A verbatim copy of the lines starting at the one with "HC G53->V + HC E54->D beside" and ending at the last line below is required; include nothing else.

Data extracted from a collection:
....

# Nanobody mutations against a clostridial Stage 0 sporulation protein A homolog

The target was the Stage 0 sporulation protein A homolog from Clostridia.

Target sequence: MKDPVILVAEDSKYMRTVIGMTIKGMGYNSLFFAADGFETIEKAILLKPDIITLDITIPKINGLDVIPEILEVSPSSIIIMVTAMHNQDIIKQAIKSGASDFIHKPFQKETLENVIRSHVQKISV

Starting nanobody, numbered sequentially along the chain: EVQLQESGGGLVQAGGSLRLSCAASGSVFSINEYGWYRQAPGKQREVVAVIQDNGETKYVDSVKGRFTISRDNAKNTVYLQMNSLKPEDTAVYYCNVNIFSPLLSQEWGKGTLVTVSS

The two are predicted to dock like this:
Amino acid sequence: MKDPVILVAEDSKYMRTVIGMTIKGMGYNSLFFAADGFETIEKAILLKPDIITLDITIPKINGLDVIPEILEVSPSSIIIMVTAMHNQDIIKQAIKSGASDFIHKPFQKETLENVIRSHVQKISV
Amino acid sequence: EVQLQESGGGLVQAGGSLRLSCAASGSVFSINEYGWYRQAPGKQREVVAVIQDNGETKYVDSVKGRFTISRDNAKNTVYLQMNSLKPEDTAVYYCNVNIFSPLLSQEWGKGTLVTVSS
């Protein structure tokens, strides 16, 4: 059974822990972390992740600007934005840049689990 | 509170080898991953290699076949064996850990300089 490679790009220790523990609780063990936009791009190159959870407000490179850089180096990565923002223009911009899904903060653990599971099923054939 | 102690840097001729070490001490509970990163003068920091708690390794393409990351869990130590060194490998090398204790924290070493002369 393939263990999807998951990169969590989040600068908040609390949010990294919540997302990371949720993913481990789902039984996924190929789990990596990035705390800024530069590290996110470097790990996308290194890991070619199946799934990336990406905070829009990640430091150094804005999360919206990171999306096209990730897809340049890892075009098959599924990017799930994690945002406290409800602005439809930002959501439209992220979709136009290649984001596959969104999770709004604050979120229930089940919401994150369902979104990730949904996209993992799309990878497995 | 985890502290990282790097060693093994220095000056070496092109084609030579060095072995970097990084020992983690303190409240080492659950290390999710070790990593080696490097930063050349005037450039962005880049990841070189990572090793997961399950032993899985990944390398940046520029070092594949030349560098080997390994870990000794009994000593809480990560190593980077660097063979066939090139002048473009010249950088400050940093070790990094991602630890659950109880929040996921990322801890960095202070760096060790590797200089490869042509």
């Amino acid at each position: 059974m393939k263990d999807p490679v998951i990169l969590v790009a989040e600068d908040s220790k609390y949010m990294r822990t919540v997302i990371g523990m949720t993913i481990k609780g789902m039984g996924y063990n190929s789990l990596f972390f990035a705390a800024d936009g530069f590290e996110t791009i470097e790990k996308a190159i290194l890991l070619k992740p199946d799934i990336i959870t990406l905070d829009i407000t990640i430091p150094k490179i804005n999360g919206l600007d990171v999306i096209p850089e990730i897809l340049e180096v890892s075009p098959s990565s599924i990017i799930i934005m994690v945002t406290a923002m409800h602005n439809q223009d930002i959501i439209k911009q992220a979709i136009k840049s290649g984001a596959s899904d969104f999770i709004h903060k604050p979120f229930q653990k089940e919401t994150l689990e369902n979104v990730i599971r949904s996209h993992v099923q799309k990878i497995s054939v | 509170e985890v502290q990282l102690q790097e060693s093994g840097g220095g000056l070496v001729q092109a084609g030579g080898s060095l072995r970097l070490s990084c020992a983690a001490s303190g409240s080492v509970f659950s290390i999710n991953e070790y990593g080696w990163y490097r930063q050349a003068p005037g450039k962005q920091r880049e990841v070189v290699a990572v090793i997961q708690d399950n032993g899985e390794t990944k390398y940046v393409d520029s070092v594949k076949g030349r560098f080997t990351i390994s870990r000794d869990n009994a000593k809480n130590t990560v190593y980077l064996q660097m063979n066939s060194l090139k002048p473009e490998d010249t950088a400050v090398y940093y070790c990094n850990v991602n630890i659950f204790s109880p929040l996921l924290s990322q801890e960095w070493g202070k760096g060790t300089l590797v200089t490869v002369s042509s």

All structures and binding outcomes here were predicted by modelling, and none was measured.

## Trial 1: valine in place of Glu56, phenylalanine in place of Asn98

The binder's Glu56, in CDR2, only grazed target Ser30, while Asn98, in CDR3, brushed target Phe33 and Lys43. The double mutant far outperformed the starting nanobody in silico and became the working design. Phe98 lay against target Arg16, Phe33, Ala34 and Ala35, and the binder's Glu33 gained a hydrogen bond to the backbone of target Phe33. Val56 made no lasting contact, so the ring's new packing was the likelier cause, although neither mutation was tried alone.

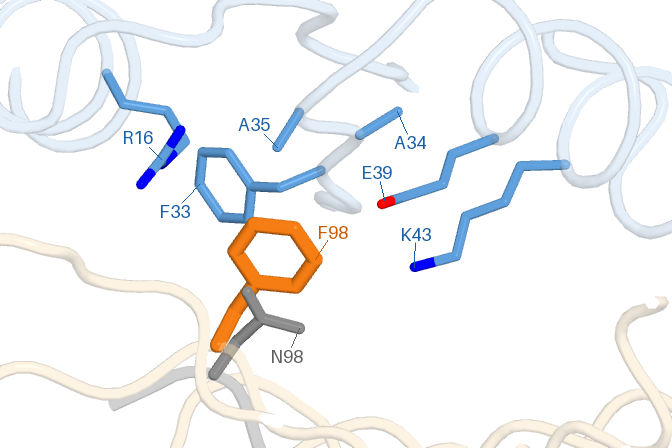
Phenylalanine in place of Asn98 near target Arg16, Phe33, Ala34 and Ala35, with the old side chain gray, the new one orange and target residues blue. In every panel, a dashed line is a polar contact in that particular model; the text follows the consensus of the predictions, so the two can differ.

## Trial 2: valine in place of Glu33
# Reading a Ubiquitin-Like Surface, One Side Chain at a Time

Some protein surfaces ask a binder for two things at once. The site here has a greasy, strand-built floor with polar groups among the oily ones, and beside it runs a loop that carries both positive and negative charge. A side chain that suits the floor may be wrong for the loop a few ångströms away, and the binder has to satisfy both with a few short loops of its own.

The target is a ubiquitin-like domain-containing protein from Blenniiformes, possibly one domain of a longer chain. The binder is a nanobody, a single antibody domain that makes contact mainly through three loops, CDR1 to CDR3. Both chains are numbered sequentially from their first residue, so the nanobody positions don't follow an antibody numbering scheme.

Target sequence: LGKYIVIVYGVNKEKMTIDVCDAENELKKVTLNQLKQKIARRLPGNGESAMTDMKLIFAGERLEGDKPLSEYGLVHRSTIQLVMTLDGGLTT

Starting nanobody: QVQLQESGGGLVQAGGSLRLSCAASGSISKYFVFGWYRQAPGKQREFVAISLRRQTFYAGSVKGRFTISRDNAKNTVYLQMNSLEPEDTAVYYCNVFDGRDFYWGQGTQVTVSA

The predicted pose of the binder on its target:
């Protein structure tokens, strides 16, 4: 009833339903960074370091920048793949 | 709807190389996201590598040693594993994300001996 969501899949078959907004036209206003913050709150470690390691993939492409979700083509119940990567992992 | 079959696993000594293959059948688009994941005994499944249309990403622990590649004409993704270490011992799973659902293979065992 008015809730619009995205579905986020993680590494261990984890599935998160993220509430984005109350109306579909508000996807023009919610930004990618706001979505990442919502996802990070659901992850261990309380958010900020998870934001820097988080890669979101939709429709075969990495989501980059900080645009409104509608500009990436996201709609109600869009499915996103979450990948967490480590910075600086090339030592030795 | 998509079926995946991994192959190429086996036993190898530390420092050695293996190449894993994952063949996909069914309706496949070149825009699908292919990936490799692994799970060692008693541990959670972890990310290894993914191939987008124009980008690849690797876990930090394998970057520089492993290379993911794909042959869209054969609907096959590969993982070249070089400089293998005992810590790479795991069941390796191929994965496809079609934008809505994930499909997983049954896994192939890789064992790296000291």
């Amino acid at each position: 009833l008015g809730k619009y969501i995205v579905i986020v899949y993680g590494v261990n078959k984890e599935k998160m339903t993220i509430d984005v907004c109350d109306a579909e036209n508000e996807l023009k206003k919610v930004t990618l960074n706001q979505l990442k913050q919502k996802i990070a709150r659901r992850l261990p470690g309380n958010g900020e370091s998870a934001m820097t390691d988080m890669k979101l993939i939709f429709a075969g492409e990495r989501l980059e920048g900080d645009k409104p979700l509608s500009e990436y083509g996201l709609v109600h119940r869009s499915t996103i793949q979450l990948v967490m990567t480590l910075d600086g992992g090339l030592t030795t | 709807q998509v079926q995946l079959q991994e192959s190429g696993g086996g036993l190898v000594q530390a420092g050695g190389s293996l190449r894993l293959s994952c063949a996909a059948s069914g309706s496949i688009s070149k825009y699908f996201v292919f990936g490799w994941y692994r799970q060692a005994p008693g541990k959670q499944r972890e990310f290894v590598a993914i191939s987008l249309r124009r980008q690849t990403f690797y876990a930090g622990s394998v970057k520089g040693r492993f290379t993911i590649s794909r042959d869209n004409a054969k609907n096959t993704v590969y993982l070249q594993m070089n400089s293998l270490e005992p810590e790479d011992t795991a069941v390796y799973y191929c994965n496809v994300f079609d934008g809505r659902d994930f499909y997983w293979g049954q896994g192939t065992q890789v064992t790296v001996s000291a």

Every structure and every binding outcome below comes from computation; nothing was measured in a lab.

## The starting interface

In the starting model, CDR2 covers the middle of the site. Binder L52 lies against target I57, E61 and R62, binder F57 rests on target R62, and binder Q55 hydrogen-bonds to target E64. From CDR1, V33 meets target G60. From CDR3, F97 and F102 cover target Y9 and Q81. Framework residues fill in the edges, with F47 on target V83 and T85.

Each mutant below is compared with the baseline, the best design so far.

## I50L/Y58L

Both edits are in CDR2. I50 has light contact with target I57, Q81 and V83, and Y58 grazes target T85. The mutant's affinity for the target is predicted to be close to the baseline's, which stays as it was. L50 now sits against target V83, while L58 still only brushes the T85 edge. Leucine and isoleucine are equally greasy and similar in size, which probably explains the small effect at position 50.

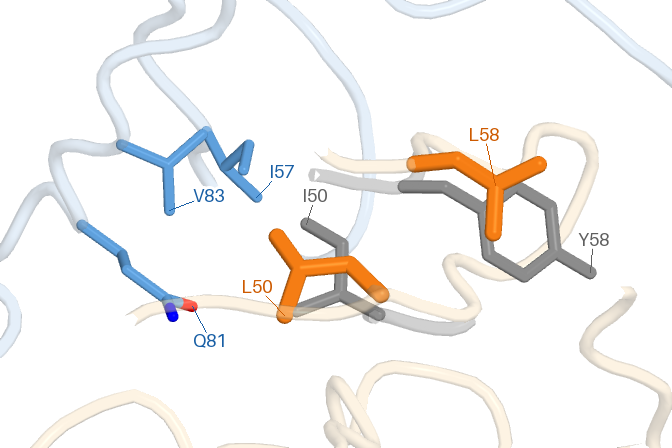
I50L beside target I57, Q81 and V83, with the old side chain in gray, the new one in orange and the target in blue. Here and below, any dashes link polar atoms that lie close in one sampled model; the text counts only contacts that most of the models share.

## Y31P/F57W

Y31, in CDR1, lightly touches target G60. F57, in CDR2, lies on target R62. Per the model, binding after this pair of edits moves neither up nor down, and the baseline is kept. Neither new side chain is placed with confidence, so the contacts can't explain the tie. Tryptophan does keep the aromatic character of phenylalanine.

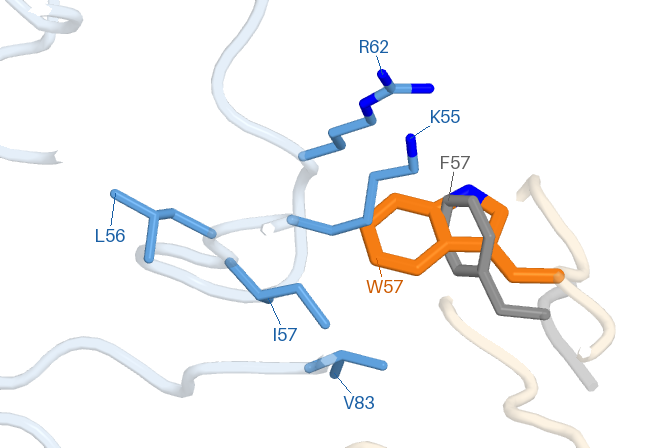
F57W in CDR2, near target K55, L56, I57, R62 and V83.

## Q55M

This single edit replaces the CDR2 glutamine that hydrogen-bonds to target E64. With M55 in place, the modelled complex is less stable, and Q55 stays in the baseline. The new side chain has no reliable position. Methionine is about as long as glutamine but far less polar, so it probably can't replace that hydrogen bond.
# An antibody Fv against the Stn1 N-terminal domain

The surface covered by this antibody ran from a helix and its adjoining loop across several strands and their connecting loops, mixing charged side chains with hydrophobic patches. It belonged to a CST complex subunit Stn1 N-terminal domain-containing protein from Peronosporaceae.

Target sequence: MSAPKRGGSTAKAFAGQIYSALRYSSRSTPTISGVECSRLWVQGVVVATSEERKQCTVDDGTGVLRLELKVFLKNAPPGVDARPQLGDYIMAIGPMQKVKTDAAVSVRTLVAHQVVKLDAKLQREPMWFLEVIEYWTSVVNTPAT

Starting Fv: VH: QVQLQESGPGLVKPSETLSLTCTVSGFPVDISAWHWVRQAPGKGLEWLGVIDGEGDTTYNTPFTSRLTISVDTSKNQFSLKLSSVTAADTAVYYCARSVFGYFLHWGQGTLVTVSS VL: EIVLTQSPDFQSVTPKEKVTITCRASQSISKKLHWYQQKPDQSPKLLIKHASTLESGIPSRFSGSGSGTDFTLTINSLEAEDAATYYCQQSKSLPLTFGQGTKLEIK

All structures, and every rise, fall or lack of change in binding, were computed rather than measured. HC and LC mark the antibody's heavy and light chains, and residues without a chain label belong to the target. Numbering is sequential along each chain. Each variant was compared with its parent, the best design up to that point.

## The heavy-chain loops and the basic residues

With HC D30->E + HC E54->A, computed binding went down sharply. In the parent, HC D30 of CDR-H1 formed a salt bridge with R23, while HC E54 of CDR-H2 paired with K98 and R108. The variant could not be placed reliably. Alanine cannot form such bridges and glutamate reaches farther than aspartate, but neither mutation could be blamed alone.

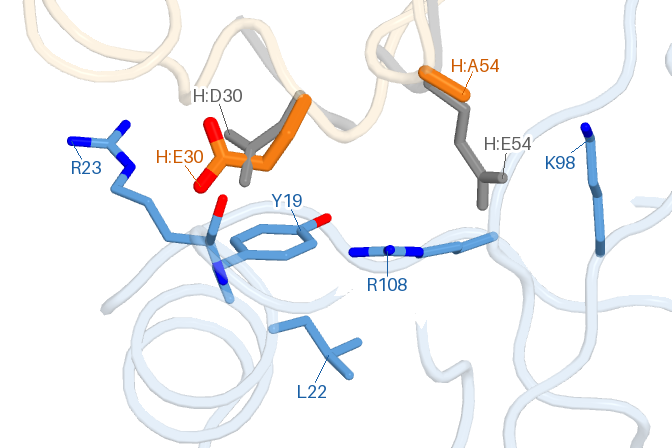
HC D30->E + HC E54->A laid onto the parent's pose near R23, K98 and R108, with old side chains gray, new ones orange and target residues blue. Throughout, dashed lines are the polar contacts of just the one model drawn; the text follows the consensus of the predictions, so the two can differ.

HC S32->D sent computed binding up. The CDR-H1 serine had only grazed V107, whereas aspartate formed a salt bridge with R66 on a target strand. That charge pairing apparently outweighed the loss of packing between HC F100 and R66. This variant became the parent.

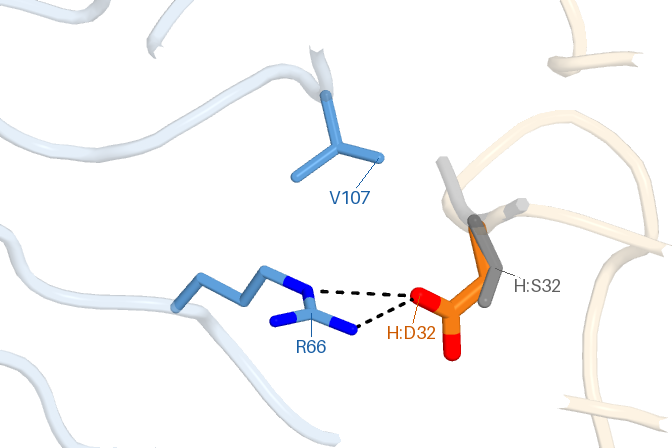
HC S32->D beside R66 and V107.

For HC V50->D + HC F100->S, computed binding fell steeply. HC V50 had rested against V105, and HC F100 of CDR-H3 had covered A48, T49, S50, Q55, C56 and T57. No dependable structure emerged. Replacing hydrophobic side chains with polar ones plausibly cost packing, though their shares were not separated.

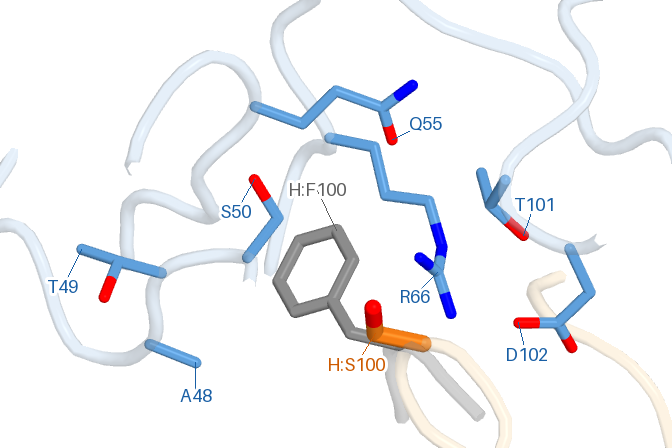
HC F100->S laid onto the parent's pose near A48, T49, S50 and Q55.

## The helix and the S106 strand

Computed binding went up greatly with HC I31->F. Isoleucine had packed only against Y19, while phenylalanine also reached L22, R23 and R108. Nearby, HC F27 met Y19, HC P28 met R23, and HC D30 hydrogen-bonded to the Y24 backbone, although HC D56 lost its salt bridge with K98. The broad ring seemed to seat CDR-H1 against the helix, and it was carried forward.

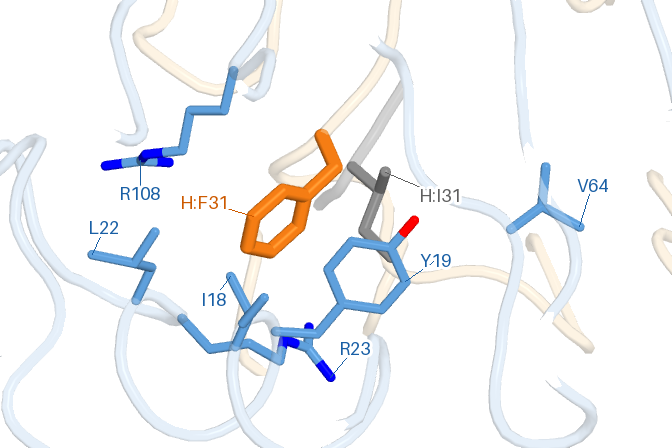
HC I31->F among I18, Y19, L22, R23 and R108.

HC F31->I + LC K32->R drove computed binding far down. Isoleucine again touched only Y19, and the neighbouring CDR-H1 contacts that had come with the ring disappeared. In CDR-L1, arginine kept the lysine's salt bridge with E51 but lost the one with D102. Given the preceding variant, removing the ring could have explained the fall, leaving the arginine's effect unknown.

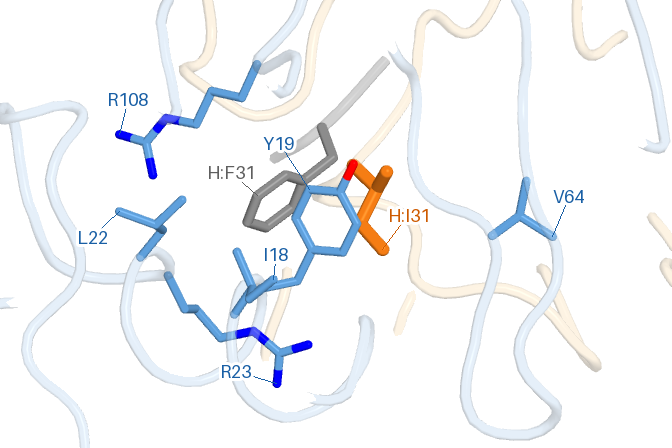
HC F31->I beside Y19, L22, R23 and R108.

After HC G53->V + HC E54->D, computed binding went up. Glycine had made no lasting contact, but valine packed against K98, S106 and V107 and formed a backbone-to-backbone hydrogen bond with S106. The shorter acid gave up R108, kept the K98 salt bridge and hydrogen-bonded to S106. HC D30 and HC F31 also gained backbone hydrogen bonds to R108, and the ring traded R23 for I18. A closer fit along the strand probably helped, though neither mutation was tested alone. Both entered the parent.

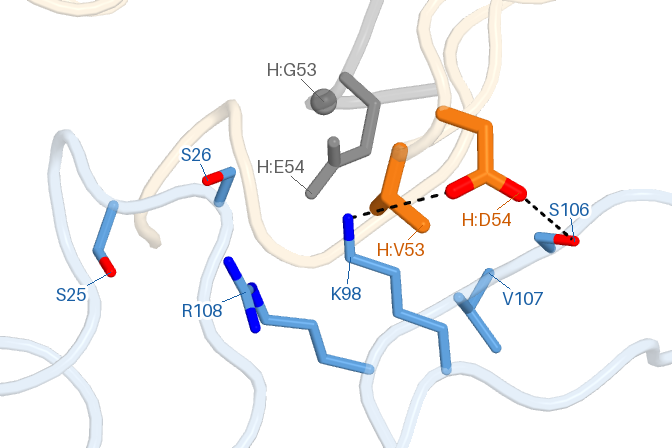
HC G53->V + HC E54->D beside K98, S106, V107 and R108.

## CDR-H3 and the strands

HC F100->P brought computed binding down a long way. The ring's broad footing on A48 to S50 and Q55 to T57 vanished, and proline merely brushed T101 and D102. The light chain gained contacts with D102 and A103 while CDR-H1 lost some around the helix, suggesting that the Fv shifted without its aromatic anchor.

....

SOLUTION TO THIS EXERCISE:
HC G53->V + HC E54->D beside K98, S106, V107 and R108.

## CDR-H3 and the strands

HC F100->P brought computed binding down a long way. The ring's broad footing on A48 to S50 and Q55 to T57 vanished, and proline merely brushed T101 and D102. The light chain gained contacts with D102 and A103 while CDR-H1 lost some around the helix, suggesting that the Fv shifted without its aromatic anchor.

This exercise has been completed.